PROBLEM TO WORK ON:
An exact repetition of the data is required; no picture should appear in it.
────
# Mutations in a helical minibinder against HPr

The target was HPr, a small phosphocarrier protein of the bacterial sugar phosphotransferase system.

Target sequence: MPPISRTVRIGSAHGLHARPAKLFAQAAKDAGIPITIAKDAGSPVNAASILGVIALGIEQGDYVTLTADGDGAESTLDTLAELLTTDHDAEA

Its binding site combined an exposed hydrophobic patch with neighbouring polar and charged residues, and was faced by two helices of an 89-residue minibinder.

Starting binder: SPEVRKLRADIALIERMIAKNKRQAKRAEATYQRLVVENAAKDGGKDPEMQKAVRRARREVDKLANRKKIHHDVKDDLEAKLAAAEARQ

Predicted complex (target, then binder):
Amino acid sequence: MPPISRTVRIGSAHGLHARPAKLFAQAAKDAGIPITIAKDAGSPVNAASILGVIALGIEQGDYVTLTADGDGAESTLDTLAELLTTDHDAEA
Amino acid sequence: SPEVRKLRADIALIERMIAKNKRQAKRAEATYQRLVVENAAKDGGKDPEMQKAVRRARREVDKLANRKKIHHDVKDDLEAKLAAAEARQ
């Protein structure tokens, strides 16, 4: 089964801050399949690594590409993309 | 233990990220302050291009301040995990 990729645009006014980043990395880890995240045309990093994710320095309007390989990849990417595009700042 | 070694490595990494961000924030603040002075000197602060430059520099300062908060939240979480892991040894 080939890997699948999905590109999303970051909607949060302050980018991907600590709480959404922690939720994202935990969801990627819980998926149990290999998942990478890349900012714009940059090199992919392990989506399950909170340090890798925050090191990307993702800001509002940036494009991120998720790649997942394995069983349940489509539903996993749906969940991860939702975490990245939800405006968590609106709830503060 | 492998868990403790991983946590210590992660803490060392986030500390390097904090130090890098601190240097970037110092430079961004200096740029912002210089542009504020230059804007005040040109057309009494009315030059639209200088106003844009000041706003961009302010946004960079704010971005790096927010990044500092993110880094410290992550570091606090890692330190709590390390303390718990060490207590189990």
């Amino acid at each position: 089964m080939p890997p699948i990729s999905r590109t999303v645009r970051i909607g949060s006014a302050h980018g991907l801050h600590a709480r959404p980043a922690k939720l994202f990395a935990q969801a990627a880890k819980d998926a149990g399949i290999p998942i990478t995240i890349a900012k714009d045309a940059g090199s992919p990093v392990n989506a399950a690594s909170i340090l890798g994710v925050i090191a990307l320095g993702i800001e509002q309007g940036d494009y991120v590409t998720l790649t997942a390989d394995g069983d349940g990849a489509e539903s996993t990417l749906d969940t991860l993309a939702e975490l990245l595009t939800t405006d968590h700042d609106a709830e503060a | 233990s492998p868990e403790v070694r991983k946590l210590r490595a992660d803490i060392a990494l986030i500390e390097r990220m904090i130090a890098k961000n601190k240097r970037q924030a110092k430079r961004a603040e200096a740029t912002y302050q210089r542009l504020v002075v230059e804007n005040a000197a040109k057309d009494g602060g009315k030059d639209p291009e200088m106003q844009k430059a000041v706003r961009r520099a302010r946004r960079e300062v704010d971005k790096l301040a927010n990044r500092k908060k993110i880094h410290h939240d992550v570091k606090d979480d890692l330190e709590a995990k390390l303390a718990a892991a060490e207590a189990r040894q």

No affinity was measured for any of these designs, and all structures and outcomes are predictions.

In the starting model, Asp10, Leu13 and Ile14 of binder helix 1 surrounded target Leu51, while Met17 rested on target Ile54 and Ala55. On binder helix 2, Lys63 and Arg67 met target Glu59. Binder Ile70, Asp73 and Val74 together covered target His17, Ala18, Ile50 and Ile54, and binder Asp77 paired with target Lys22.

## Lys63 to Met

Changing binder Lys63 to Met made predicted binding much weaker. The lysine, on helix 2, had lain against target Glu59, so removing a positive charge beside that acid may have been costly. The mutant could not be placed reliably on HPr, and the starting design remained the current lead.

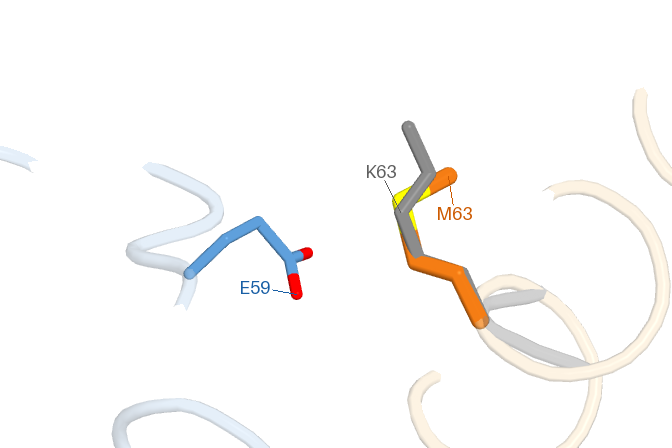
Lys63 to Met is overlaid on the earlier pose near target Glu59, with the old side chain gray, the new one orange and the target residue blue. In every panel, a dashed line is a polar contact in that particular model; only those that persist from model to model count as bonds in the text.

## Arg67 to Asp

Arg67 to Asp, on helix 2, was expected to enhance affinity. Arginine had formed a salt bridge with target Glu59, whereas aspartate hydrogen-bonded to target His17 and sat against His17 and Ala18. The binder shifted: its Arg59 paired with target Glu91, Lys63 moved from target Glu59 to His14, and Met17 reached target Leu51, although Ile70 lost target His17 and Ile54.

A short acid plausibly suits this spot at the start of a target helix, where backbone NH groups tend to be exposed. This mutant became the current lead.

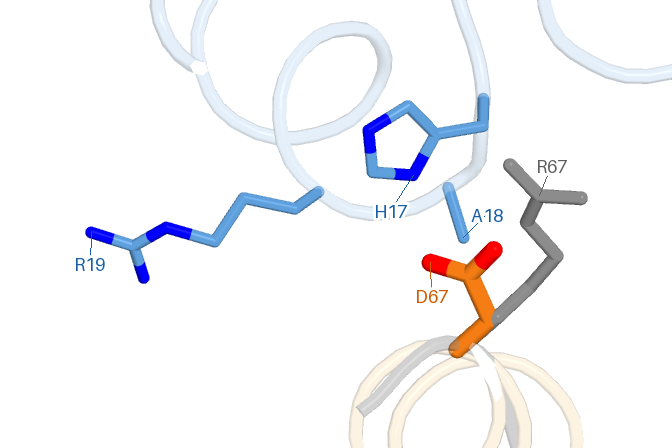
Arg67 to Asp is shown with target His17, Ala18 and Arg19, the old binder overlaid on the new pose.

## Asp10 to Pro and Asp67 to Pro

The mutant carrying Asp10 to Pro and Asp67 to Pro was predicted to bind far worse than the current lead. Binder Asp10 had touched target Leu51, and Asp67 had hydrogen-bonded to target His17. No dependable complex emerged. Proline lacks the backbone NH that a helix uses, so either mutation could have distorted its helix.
────
WRITTEN ANSWER:
# Mutations in a helical minibinder against HPr

The target was HPr, a small phosphocarrier protein of the bacterial sugar phosphotransferase system.

Target sequence: MPPISRTVRIGSAHGLHARPAKLFAQAAKDAGIPITIAKDAGSPVNAASILGVIALGIEQGDYVTLTADGDGAESTLDTLAELLTTDHDAEA

Its binding site combined an exposed hydrophobic patch with neighbouring polar and charged residues, and was faced by two helices of an 89-residue minibinder.

Starting binder: SPEVRKLRADIALIERMIAKNKRQAKRAEATYQRLVVENAAKDGGKDPEMQKAVRRARREVDKLANRKKIHHDVKDDLEAKLAAAEARQ

Predicted complex (target, then binder):
Amino acid sequence: MPPISRTVRIGSAHGLHARPAKLFAQAAKDAGIPITIAKDAGSPVNAASILGVIALGIEQGDYVTLTADGDGAESTLDTLAELLTTDHDAEA
Amino acid sequence: SPEVRKLRADIALIERMIAKNKRQAKRAEATYQRLVVENAAKDGGKDPEMQKAVRRARREVDKLANRKKIHHDVKDDLEAKLAAAEARQ
């Protein structure tokens, strides 16, 4: 089964801050399949690594590409993309 | 233990990220302050291009301040995990 990729645009006014980043990395880890995240045309990093994710320095309007390989990849990417595009700042 | 070694490595990494961000924030603040002075000197602060430059520099300062908060939240979480892991040894 080939890997699948999905590109999303970051909607949060302050980018991907600590709480959404922690939720994202935990969801990627819980998926149990290999998942990478890349900012714009940059090199992919392990989506399950909170340090890798925050090191990307993702800001509002940036494009991120998720790649997942394995069983349940489509539903996993749906969940991860939702975490990245939800405006968590609106709830503060 | 492998868990403790991983946590210590992660803490060392986030500390390097904090130090890098601190240097970037110092430079961004200096740029912002210089542009504020230059804007005040040109057309009494009315030059639209200088106003844009000041706003961009302010946004960079704010971005790096927010990044500092993110880094410290992550570091606090890692330190709590390390303390718990060490207590189990």
């Amino acid at each position: 089964m080939p890997p699948i990729s999905r590109t999303v645009r970051i909607g949060s006014a302050h980018g991907l801050h600590a709480r959404p980043a922690k939720l994202f990395a935990q969801a990627a880890k819980d998926a149990g399949i290999p998942i990478t995240i890349a900012k714009d045309a940059g090199s992919p990093v392990n989506a399950a690594s909170i340090l890798g994710v925050i090191a990307l320095g993702i800001e509002q309007g940036d494009y991120v590409t998720l790649t997942a390989d394995g069983d349940g990849a489509e539903s996993t990417l749906d969940t991860l993309a939702e975490l990245l595009t939800t405006d968590h700042d609106a709830e503060a | 233990s492998p868990e403790v070694r991983k946590l210590r490595a992660d803490i060392a990494l986030i500390e390097r990220m904090i130090a890098k961000n601190k240097r970037q924030a110092k430079r961004a603040e200096a740029t912002y302050q210089r542009l504020v002075v230059e804007n005040a000197a040109k057309d009494g602060g009315k030059d639209p291009e200088m106003q844009k430059a000041v706003r961009r520099a302010r946004r960079e300062v704010d971005k790096l301040a927010n990044r500092k908060k993110i880094h410290h939240d992550v570091k606090d979480d890692l330190e709590a995990k390390l303390a718990a892991a060490e207590a189990r040894q």

No affinity was measured for any of these designs, and all structures and outcomes are predictions.

In the starting model, Asp10, Leu13 and Ile14 of binder helix 1 surrounded target Leu51, while Met17 rested on target Ile54 and Ala55. On binder helix 2, Lys63 and Arg67 met target Glu59. Binder Ile70, Asp73 and Val74 together covered target His17, Ala18, Ile50 and Ile54, and binder Asp77 paired with target Lys22.

## Lys63 to Met

Changing binder Lys63 to Met made predicted binding much weaker. The lysine, on helix 2, had lain against target Glu59, so removing a positive charge beside that acid may have been costly. The mutant could not be placed reliably on HPr, and the starting design remained the current lead.

Lys63 to Met is overlaid on the earlier pose near target Glu59, with the old side chain gray, the new one orange and the target residue blue. In every panel, a dashed line is a polar contact in that particular model; only those that persist from model to model count as bonds in the text.

## Arg67 to Asp

Arg67 to Asp, on helix 2, was expected to enhance affinity. Arginine had formed a salt bridge with target Glu59, whereas aspartate hydrogen-bonded to target His17 and sat against His17 and Ala18. The binder shifted: its Arg59 paired with target Glu91, Lys63 moved from target Glu59 to His14, and Met17 reached target Leu51, although Ile70 lost target His17 and Ile54.

A short acid plausibly suits this spot at the start of a target helix, where backbone NH groups tend to be exposed. This mutant became the current lead.

Arg67 to Asp is shown with target His17, Ala18 and Arg19, the old binder overlaid on the new pose.

## Asp10 to Pro and Asp67 to Pro

The mutant carrying Asp10 to Pro and Asp67 to Pro was predicted to bind far worse than the current lead. Binder Asp10 had touched target Leu51, and Asp67 had hydrogen-bonded to target His17. No dependable complex emerged. Proline lacks the backbone NH that a helix uses, so either mutation could have distorted its helix.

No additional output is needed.